** What you are asked to do **
Whenever the string "near" turns up in a line below, that line should be copied.

** Input data **
------

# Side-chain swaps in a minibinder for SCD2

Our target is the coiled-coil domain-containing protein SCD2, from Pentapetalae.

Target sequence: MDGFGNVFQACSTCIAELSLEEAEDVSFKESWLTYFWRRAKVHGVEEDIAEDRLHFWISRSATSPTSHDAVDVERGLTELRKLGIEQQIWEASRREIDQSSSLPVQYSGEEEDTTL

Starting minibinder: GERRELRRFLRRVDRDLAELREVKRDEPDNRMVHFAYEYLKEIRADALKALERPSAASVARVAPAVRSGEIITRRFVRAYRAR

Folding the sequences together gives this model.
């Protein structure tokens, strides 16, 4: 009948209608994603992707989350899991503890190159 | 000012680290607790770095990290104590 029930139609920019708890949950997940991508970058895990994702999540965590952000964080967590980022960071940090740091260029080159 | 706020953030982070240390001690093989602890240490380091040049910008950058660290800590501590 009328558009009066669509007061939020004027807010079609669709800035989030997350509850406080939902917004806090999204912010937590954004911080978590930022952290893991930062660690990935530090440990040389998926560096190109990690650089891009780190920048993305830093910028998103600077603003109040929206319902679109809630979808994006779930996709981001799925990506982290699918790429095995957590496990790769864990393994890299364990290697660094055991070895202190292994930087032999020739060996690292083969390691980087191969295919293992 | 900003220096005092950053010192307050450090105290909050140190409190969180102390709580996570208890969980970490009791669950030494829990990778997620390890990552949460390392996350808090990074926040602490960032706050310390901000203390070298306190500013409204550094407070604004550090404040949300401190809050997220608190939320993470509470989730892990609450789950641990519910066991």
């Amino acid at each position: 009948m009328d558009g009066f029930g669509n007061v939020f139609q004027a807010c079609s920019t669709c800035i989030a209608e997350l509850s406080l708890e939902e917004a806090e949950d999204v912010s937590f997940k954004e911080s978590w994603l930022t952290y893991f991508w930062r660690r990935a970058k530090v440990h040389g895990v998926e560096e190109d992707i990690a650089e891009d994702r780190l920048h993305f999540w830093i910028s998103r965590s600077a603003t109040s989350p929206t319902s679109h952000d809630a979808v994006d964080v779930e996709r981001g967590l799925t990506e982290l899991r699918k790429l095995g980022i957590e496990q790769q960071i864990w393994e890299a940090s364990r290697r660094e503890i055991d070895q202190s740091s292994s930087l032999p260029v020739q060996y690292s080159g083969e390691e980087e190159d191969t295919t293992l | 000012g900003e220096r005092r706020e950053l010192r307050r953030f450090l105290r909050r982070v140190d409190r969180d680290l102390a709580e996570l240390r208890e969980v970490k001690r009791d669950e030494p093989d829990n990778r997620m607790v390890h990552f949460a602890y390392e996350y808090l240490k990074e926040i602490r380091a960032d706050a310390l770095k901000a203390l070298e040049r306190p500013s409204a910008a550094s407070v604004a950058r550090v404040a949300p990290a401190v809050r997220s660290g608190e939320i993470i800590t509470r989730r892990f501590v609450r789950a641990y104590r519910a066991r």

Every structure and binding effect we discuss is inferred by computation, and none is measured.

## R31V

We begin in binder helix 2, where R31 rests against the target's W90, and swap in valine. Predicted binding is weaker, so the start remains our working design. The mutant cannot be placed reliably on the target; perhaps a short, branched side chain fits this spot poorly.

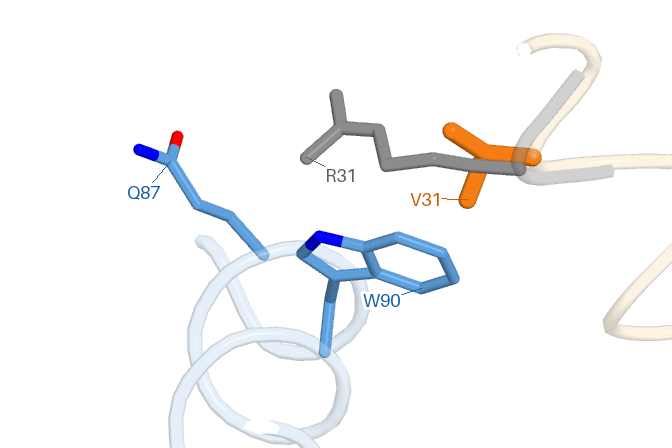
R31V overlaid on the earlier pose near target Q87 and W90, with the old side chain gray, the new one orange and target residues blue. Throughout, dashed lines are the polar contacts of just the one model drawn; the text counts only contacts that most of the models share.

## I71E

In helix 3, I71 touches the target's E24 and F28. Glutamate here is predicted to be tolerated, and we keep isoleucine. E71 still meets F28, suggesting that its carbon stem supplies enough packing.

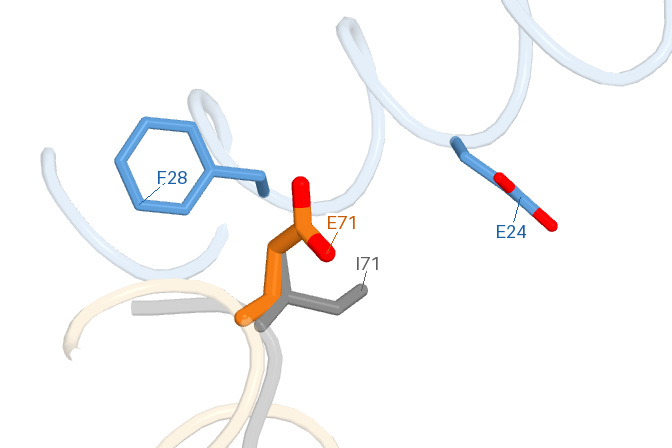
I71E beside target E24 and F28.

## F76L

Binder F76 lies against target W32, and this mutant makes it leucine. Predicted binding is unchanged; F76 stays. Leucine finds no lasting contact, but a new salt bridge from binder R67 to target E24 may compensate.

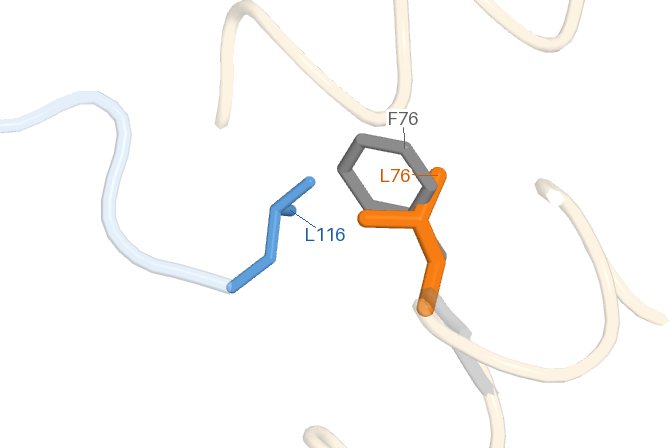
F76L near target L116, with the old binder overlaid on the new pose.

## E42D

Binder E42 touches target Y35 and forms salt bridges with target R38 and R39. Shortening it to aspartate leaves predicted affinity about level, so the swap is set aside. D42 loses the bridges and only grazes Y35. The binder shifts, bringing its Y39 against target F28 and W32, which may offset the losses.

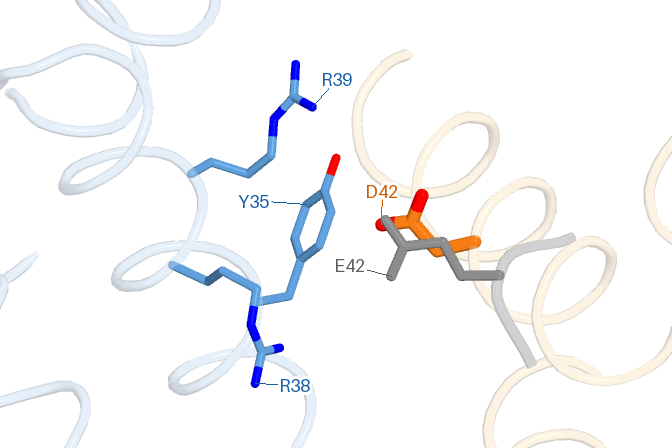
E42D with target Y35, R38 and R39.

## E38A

------

** Task answer **
R31V overlaid on the earlier pose near target Q87 and W90, with the old side chain gray, the new one orange and target residues blue. Throughout, dashed lines are the polar contacts of just the one model drawn; the text counts only contacts that most of the models share.
F76L near target L116, with the old binder overlaid on the new pose.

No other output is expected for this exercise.